According to the data in the table above, rice production is the most crucial factor in the long and short run. The value of the ECM coefficient is -0.60, which is a substantial and adverse number. The finding that the coefficient of error correction model is substantial and negative provides evidence that a causal relationship operates throughout a lengthy period. The value of ECM indicates the transition rate from a state of disequilibrium to one of equilibrium. Rice, which is the dependent variable, shows a fluctuation of 52% as a result of changes in the independent factors, according to the modified R2 value of 0.52. The fact that the likelihood of the F-statistic is statistically significant at a 5% significance level further confirms the model’s claim that it has a high goodness of fit.
Model stability
CUSUM is an abbreviation for the cumulative sum of recursive residuals and it is used to identify whether or not a model is stable with regard to both short-run and long-run correlations between variables. The recursive residuals comulative sum graph is shown in Fig 1.

Fig 1: The recursive residuals cumulative sum.

CUSUM Test checks model stability using time series on the horizontal axis and residual on the vertical. Fig 1 demonstrates CUSUM is within 5% crucial lines. The graph avoids this essential barrier. Thus, the model is steady with no major gap. Correct specification models accept the null hypothesis at 5% significance. This section examines how the factors that explain rice production affect the crop. The findings of the ARDL model indicate that all of the independent variables, such as the lowest temperature, the maximum temperature and rainfall in the long and short term, are substantially and favorably associated with rice output in India. The only exception to this is the mean, which has a negative influence on rice production. The R-square value obtained from the research demonstrates that the independent variable substantially influences the dependent variable and the model obtained from the study presents a good match between the data.
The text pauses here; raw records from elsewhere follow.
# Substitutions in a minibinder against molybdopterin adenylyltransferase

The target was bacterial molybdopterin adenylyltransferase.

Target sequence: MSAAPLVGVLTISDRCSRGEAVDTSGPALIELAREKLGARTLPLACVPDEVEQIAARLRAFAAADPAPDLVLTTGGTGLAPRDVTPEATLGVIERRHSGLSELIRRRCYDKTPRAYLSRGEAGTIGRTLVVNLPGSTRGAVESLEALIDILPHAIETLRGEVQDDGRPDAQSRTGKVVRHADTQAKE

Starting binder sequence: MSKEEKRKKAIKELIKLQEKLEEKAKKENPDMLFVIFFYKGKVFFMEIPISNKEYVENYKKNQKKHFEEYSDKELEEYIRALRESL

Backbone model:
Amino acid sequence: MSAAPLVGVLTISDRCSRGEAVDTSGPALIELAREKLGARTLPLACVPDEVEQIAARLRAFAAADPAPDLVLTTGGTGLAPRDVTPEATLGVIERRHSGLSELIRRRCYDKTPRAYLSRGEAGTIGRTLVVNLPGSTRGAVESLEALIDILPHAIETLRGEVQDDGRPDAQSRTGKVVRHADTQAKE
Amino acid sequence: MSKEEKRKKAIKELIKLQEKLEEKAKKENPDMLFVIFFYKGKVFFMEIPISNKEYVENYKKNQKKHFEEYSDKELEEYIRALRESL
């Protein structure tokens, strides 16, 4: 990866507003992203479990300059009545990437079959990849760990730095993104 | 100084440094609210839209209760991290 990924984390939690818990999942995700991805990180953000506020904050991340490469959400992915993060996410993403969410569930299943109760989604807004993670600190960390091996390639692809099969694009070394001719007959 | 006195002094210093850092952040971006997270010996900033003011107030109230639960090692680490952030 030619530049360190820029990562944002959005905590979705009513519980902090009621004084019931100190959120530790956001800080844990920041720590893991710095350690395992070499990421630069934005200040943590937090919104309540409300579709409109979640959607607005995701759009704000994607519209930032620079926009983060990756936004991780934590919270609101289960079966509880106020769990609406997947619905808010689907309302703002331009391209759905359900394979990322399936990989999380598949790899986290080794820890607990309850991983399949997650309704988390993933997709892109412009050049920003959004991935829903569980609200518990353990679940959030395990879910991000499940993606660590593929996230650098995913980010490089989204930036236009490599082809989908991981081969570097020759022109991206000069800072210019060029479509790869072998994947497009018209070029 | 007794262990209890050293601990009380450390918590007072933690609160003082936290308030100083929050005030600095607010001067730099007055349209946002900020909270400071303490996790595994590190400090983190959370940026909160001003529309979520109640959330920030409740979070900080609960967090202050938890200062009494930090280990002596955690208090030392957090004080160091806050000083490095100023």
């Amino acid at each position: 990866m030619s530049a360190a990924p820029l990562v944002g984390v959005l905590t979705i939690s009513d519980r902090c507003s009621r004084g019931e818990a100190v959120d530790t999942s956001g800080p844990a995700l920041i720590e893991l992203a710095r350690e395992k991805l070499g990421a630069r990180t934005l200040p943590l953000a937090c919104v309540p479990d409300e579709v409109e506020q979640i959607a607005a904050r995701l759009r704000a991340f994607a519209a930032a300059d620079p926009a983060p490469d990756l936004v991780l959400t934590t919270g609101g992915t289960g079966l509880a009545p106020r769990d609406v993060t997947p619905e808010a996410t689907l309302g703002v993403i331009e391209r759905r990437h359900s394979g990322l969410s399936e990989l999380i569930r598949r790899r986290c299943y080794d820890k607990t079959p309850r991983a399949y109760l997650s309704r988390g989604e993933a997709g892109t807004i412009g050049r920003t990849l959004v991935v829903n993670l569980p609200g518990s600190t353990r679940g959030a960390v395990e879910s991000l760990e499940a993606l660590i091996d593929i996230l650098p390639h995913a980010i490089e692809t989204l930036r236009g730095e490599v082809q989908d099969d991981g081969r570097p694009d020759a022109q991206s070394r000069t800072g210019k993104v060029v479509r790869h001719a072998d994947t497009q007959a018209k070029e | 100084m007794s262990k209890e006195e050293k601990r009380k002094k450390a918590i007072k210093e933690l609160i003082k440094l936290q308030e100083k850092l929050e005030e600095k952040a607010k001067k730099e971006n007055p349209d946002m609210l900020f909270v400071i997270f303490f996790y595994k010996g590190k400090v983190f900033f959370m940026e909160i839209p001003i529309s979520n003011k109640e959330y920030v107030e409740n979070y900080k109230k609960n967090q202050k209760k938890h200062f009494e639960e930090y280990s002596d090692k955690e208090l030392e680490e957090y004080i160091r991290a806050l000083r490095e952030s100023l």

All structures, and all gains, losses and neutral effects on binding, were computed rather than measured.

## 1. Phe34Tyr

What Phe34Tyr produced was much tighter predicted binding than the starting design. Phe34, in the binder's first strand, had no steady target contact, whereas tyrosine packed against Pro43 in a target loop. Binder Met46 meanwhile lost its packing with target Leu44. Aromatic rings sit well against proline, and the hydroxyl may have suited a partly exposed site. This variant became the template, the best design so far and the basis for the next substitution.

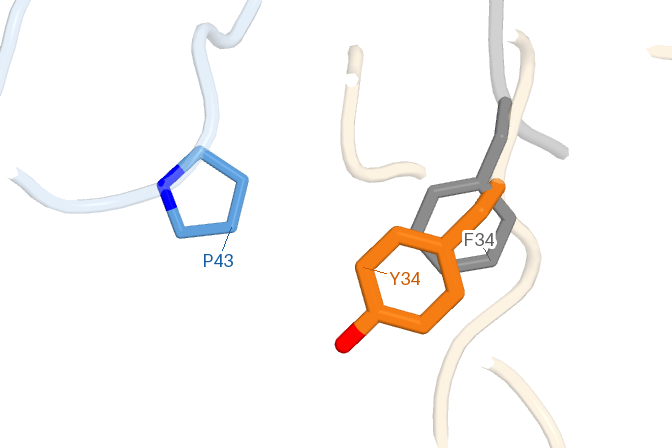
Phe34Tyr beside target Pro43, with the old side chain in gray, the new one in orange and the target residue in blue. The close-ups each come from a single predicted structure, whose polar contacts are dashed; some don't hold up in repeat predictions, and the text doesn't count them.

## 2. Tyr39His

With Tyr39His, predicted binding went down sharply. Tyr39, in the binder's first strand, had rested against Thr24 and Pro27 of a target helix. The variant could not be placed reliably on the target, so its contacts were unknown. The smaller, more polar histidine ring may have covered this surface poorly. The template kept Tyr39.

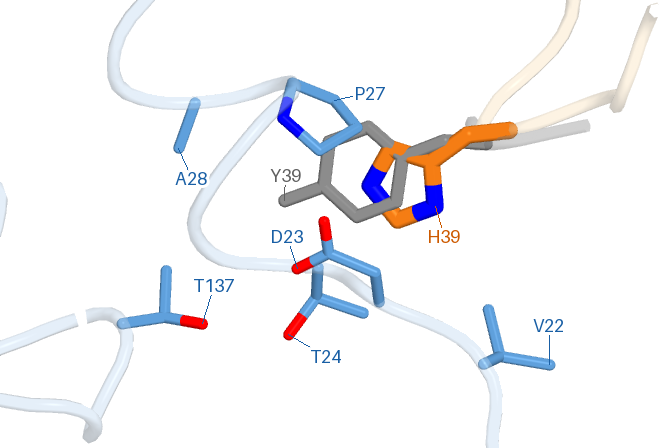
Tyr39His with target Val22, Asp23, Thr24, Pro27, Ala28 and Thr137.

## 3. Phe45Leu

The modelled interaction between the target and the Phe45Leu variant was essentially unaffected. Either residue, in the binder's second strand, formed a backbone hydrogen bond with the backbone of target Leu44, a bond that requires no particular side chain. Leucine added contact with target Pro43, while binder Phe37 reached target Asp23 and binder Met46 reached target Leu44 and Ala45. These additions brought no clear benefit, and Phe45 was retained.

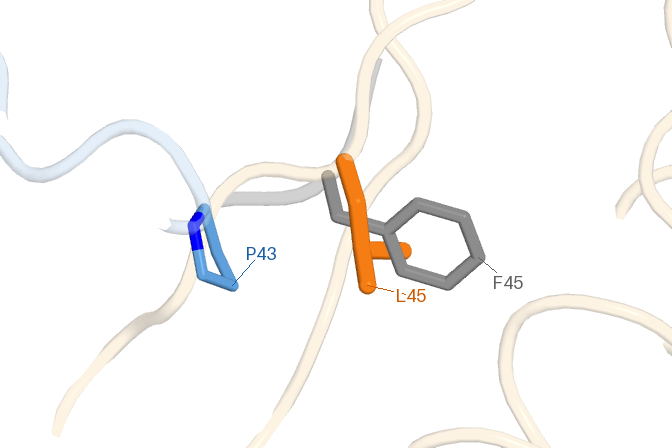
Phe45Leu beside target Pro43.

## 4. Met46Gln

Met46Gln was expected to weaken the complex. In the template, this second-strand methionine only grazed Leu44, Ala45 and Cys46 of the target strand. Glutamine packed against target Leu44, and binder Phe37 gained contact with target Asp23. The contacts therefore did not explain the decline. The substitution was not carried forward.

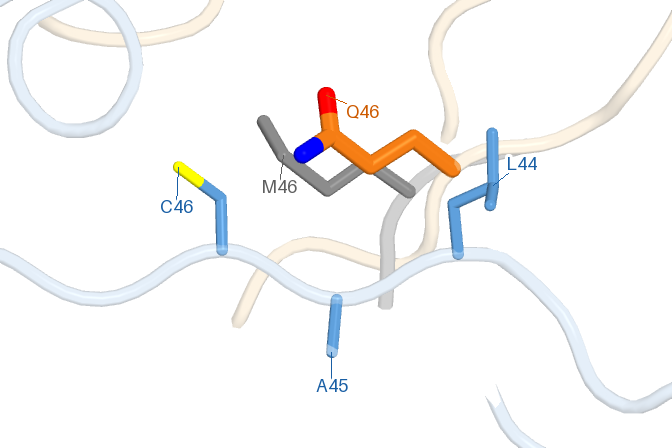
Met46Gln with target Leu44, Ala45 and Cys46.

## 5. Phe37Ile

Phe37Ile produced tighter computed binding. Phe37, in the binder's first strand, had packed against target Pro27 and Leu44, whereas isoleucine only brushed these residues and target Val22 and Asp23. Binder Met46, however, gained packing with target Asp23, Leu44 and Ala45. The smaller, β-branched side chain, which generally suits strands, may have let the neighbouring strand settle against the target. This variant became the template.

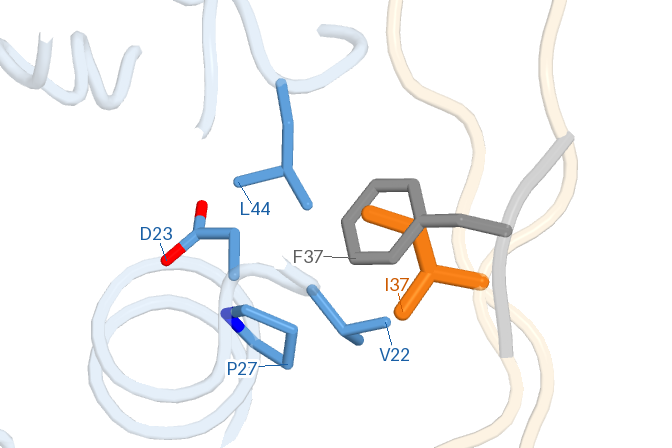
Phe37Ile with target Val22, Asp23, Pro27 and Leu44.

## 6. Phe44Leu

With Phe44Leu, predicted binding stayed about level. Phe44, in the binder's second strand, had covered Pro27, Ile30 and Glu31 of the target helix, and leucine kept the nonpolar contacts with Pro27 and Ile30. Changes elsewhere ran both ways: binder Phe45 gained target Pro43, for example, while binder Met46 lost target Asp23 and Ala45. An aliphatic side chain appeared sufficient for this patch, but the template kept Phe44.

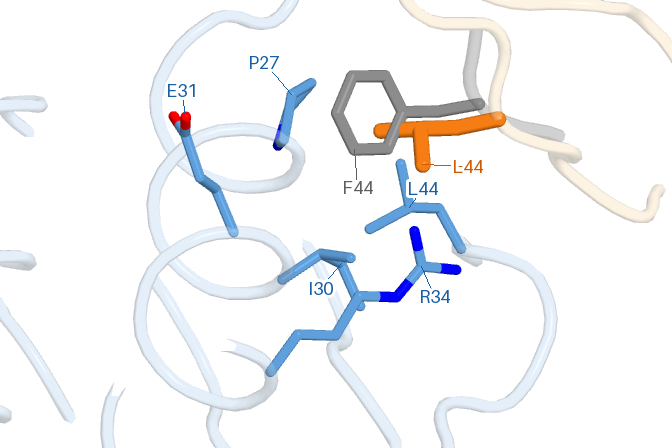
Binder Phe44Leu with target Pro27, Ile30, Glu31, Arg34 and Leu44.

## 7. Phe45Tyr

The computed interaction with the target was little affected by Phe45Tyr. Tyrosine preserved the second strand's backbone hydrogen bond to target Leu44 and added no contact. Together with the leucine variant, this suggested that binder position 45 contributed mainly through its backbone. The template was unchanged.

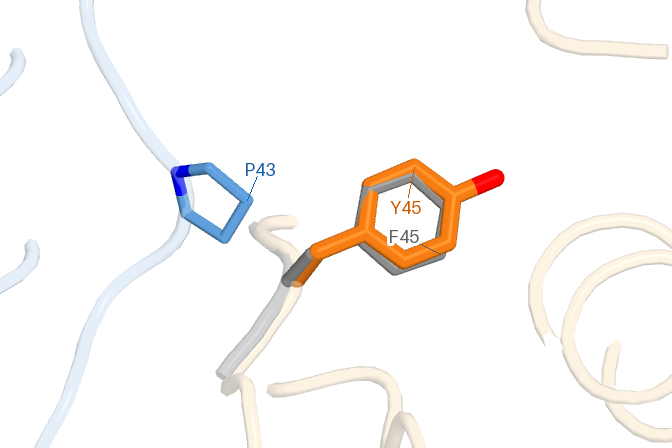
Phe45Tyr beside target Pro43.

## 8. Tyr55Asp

The autoregressive distributed lag (ARDL) model is utilized in this research to determine how climate change factors impact rice output in India. Data from the last 30 years were used in the study. The results showed that mean, minimum, maximum temperature and low rainfall conditions reduce Indian rice yield, hurting India’s economy. The coefficient values for the maximum, minimum, mean temperature and rainfall are significant with rice production. The mean temperature negatively affects rice production in the long run. On the other hand, the rainfall, maximum and mean temperatures were positively associated, while the minimum temperature was negatively associated and correlated with rice output in the short term. The research demonstrates that increasing rice output depends critically on short- and long-term temperature. A change in rainfall, on the other hand, has no immediate influence on rice output because of irrigation but may have a long-term impact on Indian rice. Creating climate change awareness among farmers is necessary. Most farmers in our nation cannot afford excellent seeds, equipment, or fertilizer to utilize their land efficiently due to insufficient irrigation and feudalism. The government should invest in the construction of dams to create water reservoirs to alleviate the water shortage for irrigation. India should discourage feudalism and subsidize poor farmers for fertilizers, equipment and quality seeds. This study is necessary for enhancing food production, revenues from foreign currency and employment opportunities in India. It benefits farmers, the general public, the government, students, teachers, investors, common readers, economists and policymakers. Further research on this topic can be done by considering other factors such as soil type, soil quality, farm management and scale/area of operation. With such factors included, it is possible to separate the impacts of each variable on rice production and calculate the individual elasticities with maximum and lowest temperatures and rainfall.